A Win for Women With Symptomatic Uterine Fibroids

Andrew M. Kaunitz, MD

Disclosures

December 14, 2022

This transcript has been edited for clarity.

Uterine leiomyomas or fibroids represent the most common indication for hysterectomy in US women, with the burden of this disease disproportionately born by Black women.

Gonadotropin-releasing hormone (GnRH) antagonists comprise a new class of orally active medications which bind to GnRH receptors, thereby rapidly and reversibly suppressing ovarian steroid production.

Combined with estradiol-norethindrone add-back therapy, two GnRH antagonists — elagolix and relugolix — are currently US Food and Drug Administration (FDA)–approved for the treatment of heavy menstrual bleeding associated with uterine fibroids for up to 6 months. Full disclosure: I participate on an advisory board for Myovant, manufacturer of relugolix.

Used alone, the profound hypoestrogenism caused by GnRH antagonists results in loss of bone mineral density (BMD).

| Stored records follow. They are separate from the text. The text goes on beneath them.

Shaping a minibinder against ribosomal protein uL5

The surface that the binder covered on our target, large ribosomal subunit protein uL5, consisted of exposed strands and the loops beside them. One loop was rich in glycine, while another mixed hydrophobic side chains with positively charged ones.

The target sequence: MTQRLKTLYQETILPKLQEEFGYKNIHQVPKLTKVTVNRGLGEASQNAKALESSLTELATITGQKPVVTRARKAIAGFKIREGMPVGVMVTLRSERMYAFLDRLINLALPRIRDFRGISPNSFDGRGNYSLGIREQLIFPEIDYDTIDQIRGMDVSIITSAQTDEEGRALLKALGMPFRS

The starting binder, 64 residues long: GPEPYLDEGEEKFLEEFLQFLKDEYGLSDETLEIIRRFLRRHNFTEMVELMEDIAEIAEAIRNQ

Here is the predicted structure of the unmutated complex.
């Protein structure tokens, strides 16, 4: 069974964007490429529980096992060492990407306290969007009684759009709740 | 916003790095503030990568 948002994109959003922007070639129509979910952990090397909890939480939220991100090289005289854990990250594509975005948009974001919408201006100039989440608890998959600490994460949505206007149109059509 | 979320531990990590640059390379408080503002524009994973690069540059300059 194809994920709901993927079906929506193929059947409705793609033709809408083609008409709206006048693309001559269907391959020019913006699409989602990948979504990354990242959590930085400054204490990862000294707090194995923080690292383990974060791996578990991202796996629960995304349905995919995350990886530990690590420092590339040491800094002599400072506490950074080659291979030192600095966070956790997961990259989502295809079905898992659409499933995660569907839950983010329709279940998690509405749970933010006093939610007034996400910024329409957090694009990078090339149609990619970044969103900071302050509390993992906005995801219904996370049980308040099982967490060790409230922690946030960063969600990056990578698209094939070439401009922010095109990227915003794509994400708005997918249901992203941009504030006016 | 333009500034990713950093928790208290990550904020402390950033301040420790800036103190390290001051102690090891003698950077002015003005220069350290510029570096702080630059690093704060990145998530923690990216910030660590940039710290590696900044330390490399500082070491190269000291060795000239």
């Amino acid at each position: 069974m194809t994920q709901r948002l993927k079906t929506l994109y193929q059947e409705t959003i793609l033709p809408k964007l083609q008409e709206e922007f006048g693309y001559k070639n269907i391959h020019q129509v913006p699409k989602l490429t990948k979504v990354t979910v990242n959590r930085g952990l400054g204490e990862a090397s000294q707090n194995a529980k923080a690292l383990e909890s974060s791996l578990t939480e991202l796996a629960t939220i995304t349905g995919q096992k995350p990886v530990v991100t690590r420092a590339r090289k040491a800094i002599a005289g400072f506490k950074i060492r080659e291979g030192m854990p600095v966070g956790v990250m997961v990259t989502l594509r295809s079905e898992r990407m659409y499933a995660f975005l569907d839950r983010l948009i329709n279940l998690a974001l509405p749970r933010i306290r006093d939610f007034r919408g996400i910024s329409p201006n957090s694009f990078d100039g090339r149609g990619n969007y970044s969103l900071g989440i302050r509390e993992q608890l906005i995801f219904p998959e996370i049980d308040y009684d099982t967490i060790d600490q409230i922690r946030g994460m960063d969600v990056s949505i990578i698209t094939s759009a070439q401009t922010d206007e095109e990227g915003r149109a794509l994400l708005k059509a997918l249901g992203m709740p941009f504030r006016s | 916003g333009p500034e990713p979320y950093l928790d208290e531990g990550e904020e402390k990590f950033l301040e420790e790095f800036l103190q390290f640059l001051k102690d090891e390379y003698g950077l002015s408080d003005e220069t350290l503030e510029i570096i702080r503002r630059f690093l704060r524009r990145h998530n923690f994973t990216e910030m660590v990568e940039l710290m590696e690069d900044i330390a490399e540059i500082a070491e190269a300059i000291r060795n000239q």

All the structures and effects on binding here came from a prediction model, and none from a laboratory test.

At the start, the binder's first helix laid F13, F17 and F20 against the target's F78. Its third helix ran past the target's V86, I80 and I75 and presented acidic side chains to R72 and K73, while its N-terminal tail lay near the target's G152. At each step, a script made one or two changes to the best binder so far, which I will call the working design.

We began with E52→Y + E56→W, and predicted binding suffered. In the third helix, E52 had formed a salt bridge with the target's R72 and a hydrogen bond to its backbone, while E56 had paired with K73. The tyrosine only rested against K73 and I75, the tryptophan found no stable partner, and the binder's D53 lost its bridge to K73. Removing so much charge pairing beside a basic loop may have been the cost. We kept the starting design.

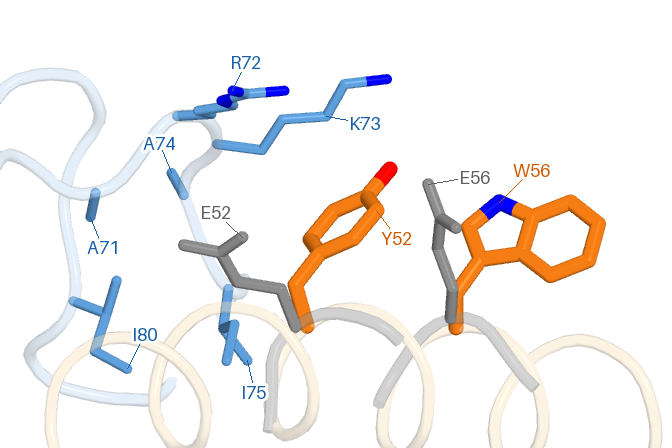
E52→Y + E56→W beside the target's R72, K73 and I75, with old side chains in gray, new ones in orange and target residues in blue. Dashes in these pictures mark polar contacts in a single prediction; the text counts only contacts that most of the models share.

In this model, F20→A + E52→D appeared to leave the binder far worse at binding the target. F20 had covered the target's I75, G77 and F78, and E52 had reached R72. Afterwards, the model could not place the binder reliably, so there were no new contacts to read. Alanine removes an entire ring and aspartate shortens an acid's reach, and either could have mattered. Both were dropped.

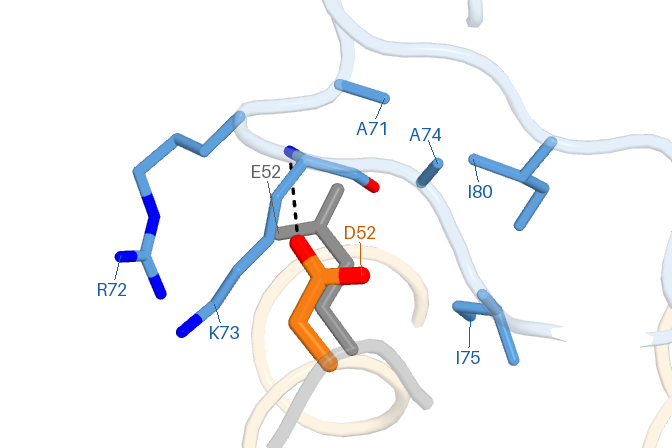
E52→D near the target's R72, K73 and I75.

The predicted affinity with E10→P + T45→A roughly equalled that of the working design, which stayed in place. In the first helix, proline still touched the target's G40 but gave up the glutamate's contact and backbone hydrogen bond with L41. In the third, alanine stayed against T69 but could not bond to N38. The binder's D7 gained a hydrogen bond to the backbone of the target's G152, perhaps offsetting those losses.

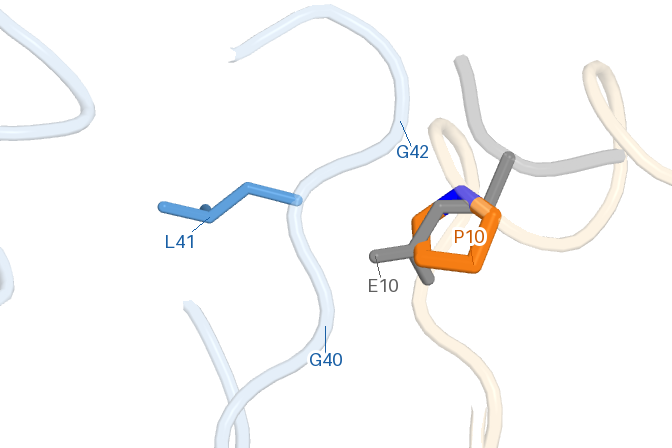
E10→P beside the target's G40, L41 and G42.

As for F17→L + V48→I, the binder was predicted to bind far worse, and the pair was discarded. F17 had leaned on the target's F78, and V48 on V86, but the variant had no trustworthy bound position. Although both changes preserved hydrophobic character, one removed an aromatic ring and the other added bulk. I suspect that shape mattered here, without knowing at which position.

This decline in BMD is attenuated by hormone add-back therapy.

In the December issue of ACOG's Green Journal [Obstetrics & Gynecology], investigators present results of a 52 week trial of relugolix combined with add-back therapy in women with fibroids and heavy menstrual bleeding.

This study found that the profound suppression of heavy bleeding noted in earlier 6-month trials was sustained over 1 year of use, with a mean reduction in menstrual blood loss of 89.9%, with 70% of participants achieving amenorrhea.

With respect to BMD, loss at the spine at 52 weeks was less than 1%. To put that minimal loss of BMD in perspective, lactation, a hypoestrogenic condition, is associated with a 3%-5% loss of BMD, and this loss reverses rapidly after the baby is weaned.

GnRH antagonists, already approved as combination agents for the treatment of heavy menstrual bleeding associated with fibroids and for pain associated with endometriosis, have great potential to treat other common gynecologic conditions that are dependent on ovarian steroid production, including uterine adenomyosis and polycystic ovarian syndrome.

It is my hope that these reassuring 52-week data will lead to eventual approval of combined GnRH antagonist therapy for longer periods of time, thereby increasing the clinical utility of these novel and important agents.

I am Andrew Kaunitz. Please take care of yourself and each other.